Kann die Impfung alle Diphtherie-Fälle verhindern?

Tatsächlich gibt es seit der Einführung der Impfung so gut wie gar keine Fälle mehr in Deutschland. Ich habe in meiner langen Zeit als Kinder- und Jugendarzt bisher noch keinen einzigen Diphtherie-Fall gesehen, weil die Herdenimmunität so groß ist. Dennoch treten vereinzelt Erkrankungen insbesondere im Erwachsenenalter und bei Menschen auf, die keinen ausreichenden Impfschutz haben oder die sich – durch Reisen oder Migrationsgeschichte – in Ländern aufgehalten haben, in denen Diphtherie häufiger vorkommt.

Ist es Zufall, dass der aktuelle Fall an einer Waldorfschule aufgetreten ist?

Wir sehen häufiger weniger gut geimpfte Kinder an Waldorfschulen. Das hat auch mit der Einstellung der Eltern zu tun. Insofern ist es wahrscheinlich wenig überraschend. Aber dass Kinder gar nicht geimpft sind, ist auch an der Waldorfschule eine Seltenheit. Die meisten Kinder sind wenigstens gegen die Grunderkrankungen wie Keuchhusten, Diphtherie, Tetanus und Masern geimpft.

Bereitet Ihnen der aufgetretene Fall in Berlin Sorgen?

Jeder Fall erschüttert mich, weil wir ein wahnsinnig gutes Mittel haben, um präventiv schwere Erkrankungen und Todesfälle bei Kindern und auch bei Erwachsenen zu verhindern. Wenn dieses Mittel nicht genutzt wird und Kinder deswegen erkranken, finde ich das für einen Staat wie Deutschland nicht tragbar und sehr traurig.

Aber ich habe um die allermeisten Kinder in Deutschland keine Angst, weil sie durch die Impfung sehr gut geschützt sind.

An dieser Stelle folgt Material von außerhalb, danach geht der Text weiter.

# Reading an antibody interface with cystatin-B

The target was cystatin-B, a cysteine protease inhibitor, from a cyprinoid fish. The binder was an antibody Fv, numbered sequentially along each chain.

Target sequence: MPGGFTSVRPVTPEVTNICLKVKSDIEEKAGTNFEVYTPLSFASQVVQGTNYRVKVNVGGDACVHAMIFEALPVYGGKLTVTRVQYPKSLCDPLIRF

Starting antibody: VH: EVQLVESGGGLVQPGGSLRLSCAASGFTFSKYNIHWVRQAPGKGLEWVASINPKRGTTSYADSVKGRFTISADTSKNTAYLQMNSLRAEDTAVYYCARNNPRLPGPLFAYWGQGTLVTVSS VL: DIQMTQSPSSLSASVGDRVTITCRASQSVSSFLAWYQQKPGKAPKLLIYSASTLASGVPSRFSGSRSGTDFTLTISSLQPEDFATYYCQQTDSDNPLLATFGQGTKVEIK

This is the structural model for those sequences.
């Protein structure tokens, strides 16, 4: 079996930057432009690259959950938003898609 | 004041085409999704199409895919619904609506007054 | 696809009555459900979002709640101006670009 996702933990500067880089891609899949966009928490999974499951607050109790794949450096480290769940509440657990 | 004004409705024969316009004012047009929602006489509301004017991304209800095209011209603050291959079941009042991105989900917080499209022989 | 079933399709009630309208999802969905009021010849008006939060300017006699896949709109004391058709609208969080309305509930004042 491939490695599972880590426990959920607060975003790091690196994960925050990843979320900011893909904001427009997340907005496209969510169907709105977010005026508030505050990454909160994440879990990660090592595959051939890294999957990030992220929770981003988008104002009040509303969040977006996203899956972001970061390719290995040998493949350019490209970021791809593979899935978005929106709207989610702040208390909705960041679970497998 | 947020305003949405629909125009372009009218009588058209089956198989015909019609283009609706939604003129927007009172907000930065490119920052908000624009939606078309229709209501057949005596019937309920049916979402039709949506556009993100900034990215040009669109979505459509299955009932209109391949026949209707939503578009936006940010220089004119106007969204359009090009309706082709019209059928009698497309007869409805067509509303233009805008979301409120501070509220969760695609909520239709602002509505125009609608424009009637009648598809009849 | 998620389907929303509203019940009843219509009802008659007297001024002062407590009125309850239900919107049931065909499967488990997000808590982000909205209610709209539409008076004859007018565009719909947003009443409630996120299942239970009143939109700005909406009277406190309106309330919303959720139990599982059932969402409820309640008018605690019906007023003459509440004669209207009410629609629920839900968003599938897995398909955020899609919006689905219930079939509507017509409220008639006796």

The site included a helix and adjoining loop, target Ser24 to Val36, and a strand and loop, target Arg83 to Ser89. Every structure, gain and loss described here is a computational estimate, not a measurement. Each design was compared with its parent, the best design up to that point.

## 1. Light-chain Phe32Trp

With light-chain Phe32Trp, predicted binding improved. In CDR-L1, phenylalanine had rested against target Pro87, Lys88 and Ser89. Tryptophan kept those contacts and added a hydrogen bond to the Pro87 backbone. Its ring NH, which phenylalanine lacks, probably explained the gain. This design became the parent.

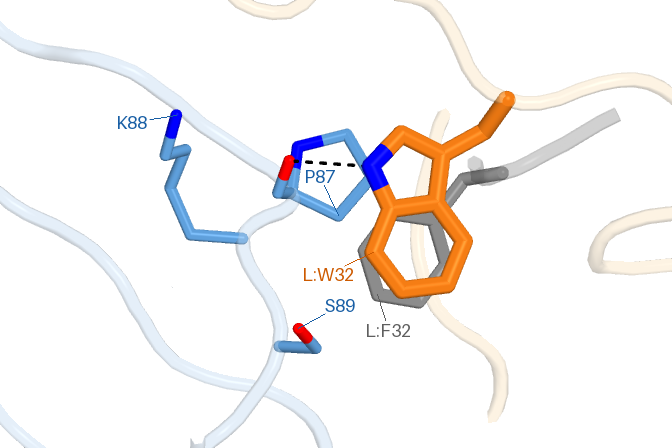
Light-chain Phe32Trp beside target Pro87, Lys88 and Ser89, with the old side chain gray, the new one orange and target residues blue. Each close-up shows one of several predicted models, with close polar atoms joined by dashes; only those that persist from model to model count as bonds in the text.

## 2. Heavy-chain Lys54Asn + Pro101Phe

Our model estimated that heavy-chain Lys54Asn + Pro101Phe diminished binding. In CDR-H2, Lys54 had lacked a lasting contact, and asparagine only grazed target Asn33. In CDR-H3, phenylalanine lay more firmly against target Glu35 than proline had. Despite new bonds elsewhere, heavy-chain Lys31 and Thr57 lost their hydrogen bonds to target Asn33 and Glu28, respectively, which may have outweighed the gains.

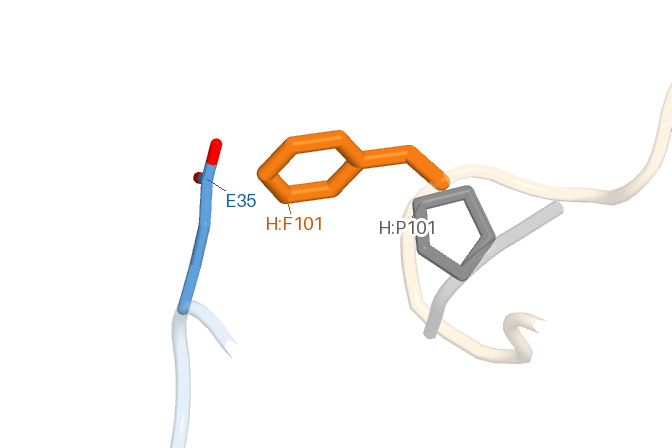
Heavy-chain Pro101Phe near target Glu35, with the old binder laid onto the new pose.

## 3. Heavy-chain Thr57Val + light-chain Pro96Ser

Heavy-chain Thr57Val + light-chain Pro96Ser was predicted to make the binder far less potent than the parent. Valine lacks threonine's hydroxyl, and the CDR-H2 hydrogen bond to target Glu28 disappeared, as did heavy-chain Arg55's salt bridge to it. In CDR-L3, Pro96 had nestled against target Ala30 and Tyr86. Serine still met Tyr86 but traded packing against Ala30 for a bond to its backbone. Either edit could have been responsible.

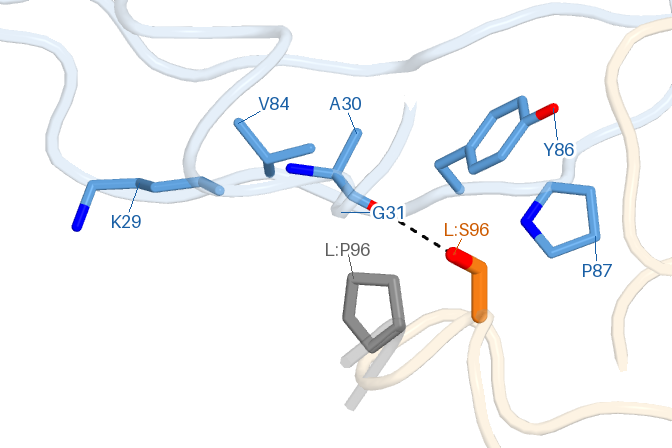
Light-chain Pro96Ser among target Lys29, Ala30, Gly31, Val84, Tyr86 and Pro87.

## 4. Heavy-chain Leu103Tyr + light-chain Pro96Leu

Dass jemand komplett alle Impfungen verweigert, ist glücklicherweise selten.

Was würden Sie Eltern raten, die jetzt besorgt sind?

Eine Diphtherie-Erkrankung ist glücklicherweise wirklich eine Rarität. Insofern müssen sich Eltern erst einmal keine Sorgen machen. Aber natürlich sollten wir als Kinderärzte das zum Anlass nehmen, noch mal grundsätzlich zu kommunizieren, wie wichtig Impfungen sind.

Jeder sollte auch darüber nachdenken, ob es nicht ein Stück soziale Verantwortung ist, seine Kinder impfen zu lassen. Damit auch Menschen geschützt sind, die etwa aufgrund einer Immunschwäche nicht geimpft werden können.

Und sollten Eltern selbst auch einen Blick in ihr Impfbuch werfen?

Selbstverständlich. Eltern sollten prüfen, ob ihr Impfschutz aktuell ist und alle zehn Jahre aufgefrischt wurde. Falls nicht, sollten sie gleich zum Hausarzt gehen oder mit ihrem Kind zum Kinder- und Jugendarzt, der impft sie ebenfalls.